Write out exactly, and only, the lines below from the line with "Consultant: Far weaker, by" through the line with "Binder p.Tyr59Gly with"; pictures do not belong in the copy.

- _Records drawn from a dataset_:
--------------------------------
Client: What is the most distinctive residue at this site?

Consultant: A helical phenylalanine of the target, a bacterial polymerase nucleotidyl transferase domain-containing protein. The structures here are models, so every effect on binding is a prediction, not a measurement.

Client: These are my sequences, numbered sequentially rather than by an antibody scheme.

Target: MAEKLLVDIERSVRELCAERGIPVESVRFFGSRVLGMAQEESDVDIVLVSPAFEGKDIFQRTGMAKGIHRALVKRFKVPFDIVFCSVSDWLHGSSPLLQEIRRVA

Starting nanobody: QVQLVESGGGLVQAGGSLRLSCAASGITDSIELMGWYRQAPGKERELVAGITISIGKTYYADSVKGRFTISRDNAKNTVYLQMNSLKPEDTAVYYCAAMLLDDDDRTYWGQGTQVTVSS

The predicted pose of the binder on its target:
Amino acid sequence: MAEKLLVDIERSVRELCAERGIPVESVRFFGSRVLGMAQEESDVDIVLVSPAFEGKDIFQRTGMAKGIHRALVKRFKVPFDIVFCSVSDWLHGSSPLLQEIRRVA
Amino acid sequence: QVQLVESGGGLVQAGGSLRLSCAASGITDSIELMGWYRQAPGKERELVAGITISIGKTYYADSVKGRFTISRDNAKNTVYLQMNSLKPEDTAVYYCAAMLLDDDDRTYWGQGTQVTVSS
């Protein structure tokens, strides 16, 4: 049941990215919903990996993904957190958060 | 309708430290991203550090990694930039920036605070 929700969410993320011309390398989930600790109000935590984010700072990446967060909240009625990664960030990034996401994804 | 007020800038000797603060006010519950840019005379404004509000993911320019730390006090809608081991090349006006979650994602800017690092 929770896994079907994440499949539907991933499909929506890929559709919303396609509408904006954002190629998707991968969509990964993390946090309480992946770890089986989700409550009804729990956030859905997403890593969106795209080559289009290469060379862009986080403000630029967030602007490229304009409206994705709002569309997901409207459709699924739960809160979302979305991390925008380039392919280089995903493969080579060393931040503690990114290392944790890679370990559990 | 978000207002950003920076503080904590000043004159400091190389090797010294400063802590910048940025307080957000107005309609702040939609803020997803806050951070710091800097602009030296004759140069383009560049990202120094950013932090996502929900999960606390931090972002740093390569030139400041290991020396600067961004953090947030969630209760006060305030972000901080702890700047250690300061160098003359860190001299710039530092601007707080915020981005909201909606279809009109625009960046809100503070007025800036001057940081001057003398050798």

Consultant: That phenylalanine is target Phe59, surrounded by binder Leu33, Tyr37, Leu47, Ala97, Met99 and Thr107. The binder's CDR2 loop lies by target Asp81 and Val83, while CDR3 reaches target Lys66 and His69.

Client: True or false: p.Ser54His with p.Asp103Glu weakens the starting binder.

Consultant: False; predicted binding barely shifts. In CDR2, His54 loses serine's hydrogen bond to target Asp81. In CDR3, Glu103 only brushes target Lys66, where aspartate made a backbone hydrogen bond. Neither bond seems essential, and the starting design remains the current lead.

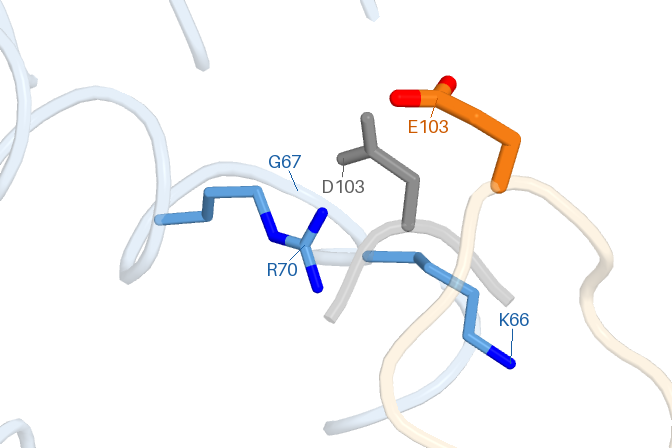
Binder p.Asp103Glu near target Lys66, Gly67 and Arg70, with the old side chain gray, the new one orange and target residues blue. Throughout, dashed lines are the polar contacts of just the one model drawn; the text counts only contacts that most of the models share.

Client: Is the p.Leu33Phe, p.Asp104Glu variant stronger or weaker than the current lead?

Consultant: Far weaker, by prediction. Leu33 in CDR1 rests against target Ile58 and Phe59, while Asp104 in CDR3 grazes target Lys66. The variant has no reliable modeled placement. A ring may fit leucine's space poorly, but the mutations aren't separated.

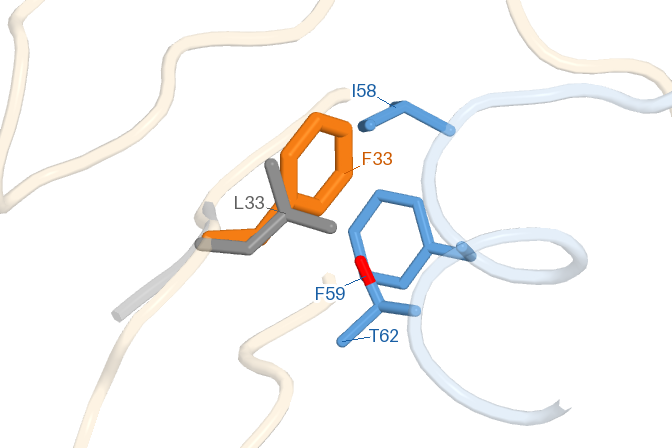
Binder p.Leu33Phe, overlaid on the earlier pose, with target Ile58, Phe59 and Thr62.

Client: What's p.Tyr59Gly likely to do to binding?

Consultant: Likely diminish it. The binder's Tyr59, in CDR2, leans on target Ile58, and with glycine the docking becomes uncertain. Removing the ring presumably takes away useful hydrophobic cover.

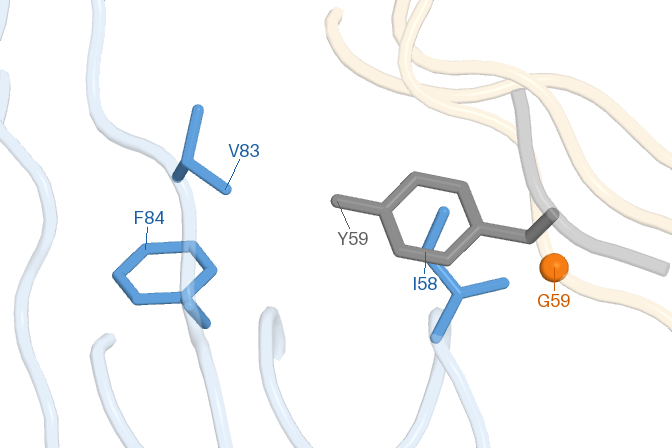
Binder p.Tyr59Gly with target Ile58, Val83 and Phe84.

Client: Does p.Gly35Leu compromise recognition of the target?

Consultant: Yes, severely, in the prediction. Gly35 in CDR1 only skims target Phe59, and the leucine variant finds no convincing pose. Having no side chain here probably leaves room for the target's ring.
--------------------------------
- _SOLUTION_:
Consultant: Far weaker, by prediction. Leu33 in CDR1 rests against target Ile58 and Phe59, while Asp104 in CDR3 grazes target Lys66. The variant has no reliable modeled placement. A ring may fit leucine's space poorly, but the mutations aren't separated.

Binder p.Leu33Phe, overlaid on the earlier pose, with target Ile58, Phe59 and Thr62.

Client: What's p.Tyr59Gly likely to do to binding?

Consultant: Likely diminish it. The binder's Tyr59, in CDR2, leans on target Ile58, and with glycine the docking becomes uncertain. Removing the ring presumably takes away useful hydrophobic cover.

Binder p.Tyr59Gly with target Ile58, Val83 and Phe84.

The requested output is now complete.